To wrap the story up somewhat more quickly, yesterday I checked in with the service manager in the morning, who optimistically said, “It’s probably just a loose connector.” I wasn’t so sanguine, and had been preparing myself to politely but firmly suggest that perhaps they should look into getting me a different car. As it turned out, the return visit in late afternoon made that unnecessary. When I walked in, they greeted me with, “We’re getting you another car and it should be here in a couple hours.” They couldn’t determine what was wrong with the original car (“something’s wrong with the transmission”) and didn’t want the deal to be permeated with lemon scent. I’ll give them points for handling it proactively.
So, bottom line: new car. Payments for five years, but slightly less than the payments on the RSX were, and with no interest. A lot of the gadgetry that’s become standard in the last decade, too—the advancements are remarkable. I may be a nerd and post pictures later.
I’ll take it out for a long drive—well, maybe not for three weeks: this upcoming weekend is booked for Mother’s Day stuff, and the weekend after that I’m keeping open for potential visitors.
After that, though, I drive somewhere stupidly far away.
(Also: props to Menlo Mazda and Jessica, the saleswoman there who helped me out and handled what’s surely on the list of Things You Do Not Want To Go Wrong With Your Sale with grace. And, if you’re in the market for a Ford, Zach at Sunnyvale Ford gets cool points. Hopefully he won’t lose them when I say I’ve bought a Mazda elsewhere.)
Mar 21, 2010
6:53 pm »
Random updates
(Presented for your perusal in no particular order.)

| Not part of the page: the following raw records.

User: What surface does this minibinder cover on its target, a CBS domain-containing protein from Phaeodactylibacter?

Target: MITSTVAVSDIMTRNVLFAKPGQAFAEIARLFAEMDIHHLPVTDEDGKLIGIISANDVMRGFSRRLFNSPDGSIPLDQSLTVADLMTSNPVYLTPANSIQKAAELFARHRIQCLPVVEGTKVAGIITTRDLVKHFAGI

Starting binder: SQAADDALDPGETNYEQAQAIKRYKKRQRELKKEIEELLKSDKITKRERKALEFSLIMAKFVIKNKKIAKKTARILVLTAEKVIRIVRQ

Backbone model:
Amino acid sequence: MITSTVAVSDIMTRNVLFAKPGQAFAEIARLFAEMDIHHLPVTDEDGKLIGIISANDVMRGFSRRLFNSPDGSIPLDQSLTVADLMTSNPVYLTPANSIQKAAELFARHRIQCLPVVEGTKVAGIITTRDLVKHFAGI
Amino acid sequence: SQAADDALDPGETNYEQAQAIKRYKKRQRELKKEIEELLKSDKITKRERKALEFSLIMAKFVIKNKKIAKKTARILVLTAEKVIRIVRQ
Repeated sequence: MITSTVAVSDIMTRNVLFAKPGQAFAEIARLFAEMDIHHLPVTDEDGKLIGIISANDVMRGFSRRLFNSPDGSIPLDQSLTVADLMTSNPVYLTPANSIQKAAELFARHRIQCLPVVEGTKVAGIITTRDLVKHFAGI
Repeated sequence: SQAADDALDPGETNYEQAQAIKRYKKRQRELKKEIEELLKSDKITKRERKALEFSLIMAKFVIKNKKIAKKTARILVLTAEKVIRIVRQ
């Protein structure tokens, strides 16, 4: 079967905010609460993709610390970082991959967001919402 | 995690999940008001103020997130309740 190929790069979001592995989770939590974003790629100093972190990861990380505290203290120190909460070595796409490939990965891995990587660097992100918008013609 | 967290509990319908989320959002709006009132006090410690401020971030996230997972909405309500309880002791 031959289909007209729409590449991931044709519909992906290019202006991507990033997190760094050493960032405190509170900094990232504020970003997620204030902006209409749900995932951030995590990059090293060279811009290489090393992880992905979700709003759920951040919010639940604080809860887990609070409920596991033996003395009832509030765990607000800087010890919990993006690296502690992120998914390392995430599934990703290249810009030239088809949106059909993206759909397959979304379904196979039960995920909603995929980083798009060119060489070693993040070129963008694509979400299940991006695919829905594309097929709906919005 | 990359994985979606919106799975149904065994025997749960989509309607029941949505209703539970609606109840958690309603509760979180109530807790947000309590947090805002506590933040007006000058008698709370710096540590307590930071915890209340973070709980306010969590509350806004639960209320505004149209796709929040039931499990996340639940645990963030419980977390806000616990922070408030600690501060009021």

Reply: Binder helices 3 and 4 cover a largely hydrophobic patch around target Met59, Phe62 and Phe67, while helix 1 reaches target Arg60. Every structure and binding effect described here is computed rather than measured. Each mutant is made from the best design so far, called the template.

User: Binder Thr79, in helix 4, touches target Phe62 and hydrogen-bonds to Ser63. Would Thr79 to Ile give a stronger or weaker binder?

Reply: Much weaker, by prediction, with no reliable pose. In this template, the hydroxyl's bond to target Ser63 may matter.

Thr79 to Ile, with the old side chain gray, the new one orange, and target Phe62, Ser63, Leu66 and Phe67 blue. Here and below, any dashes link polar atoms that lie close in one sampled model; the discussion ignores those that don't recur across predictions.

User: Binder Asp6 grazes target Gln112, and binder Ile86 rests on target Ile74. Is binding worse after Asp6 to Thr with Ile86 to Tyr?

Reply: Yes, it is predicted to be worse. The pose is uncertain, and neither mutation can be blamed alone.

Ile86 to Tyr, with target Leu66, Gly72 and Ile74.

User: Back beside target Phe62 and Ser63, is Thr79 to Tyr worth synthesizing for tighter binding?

- I transitioned from being a contract employee to a direct employee of the company I’ve been working for since October. In practice this doesn’t make a huge difference in terms of my role and responsibilities (or salary), but it’s nice that they’re hoping to keep me around for a while.

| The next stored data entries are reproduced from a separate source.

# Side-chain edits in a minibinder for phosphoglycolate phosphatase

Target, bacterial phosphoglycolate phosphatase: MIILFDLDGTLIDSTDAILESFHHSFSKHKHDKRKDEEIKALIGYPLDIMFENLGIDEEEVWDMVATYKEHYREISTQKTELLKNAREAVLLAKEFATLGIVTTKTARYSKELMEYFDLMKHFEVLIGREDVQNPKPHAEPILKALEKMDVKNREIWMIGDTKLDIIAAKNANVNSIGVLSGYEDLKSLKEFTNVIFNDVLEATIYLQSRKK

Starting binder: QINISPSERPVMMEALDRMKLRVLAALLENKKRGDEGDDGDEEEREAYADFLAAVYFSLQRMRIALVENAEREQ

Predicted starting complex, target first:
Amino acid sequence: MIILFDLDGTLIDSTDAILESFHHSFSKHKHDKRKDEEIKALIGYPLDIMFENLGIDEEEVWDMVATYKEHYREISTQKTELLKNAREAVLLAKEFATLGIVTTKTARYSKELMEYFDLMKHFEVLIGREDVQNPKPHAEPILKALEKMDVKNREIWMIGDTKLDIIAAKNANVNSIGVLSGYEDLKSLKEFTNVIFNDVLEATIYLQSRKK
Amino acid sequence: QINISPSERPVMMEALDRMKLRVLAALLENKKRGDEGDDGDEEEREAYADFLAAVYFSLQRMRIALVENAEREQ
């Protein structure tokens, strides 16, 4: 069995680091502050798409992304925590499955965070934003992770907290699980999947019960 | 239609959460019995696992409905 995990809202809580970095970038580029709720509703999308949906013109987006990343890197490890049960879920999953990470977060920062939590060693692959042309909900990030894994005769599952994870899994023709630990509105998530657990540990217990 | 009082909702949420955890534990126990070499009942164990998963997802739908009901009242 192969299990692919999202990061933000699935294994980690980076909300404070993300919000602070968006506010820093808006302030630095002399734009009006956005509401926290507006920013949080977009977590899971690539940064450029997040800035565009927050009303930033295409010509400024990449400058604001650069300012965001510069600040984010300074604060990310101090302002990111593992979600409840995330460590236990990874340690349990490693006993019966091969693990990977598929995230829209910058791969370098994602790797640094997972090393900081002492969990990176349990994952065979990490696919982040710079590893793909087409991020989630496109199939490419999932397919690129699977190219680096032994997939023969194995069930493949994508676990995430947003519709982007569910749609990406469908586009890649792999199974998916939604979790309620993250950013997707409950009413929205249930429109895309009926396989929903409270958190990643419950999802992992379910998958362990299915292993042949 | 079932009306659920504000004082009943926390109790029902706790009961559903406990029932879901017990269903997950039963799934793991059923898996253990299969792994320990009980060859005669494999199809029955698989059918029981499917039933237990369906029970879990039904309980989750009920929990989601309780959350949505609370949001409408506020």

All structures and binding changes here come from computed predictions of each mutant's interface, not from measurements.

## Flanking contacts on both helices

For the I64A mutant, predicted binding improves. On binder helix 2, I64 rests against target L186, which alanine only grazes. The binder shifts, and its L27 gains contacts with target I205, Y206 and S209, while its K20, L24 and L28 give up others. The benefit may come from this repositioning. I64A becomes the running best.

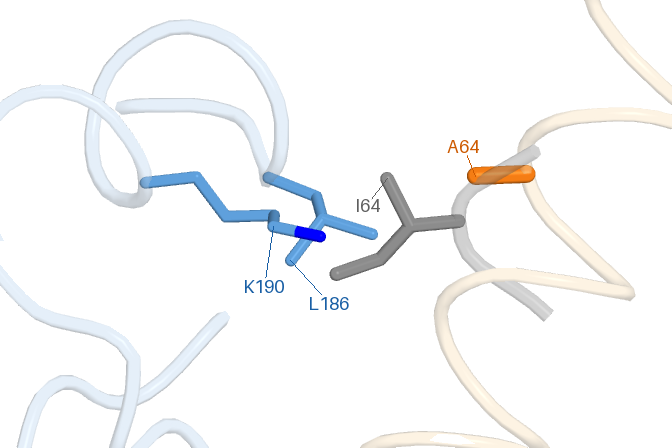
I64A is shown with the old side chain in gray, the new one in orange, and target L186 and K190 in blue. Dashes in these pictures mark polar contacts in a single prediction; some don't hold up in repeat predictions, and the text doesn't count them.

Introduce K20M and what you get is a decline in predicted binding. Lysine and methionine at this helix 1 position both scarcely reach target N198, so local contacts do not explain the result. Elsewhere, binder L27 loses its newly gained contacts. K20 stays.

- I’m experimentally moving my journal back end from LiveJournal to Dreamwidth. So:
- If you’re reading my journal on LJ or at ranea.org, you shouldn’t have to do anything; if you also have a DW account and want to read me there, my username is (surprise)
chipotle. - If you want to comment on my journal, you still shouldn’t have to do anything, at least for the indefinite future. I expect to check both sites.
- Eventually, if DW works out, I may first request and then eventually require comments to be only on DW. But I’m not sure. I’d rather things be a little more of a pain in the butt for me than for you.
- Why bother doing this at all? In very short form, I don’t really trust LiveJournal’s commitment to their “old” userbase (i.e., people like me).
- If you’re reading my journal on LJ or at ranea.org, you shouldn’t have to do anything; if you also have a DW account and want to read me there, my username is (surprise)
- While this journal is probably going to remain moderately quiet, just for the occasional life update, I have a tech blog now, although it’s also something of an experiment: Coyote Tracks.
- My goal is to update it with something at least once a day and with something substantial at least once a week. It may be a little something like Daring Fireball in content mix, focusing on web stuff, Apple stuff, and publishing stuff, musings about the future of computing which will undoubtedly look ridiculous in as little as a year’s time, occasional commentary on commentary, and—the secret ingredient—cocktail recipes.
- For a “brand new blog” it got a fair amount of attention from being linked to by Marco Arment (the creator of Tumblr and the amazing Instapaper). We’ll see if that lasts.
- The URL is http://chipotle.tumblr.com/, and it should have an RSS feed and other such niceties out of the box. LJ users may add it to their friends page as “chipotle_tumble”; Dreamwidth users may add “coyotetracks_feed”. (Please note that while DW and LJ will allow you to comment on feeds, there’s no guarantee that I will see such a comment.)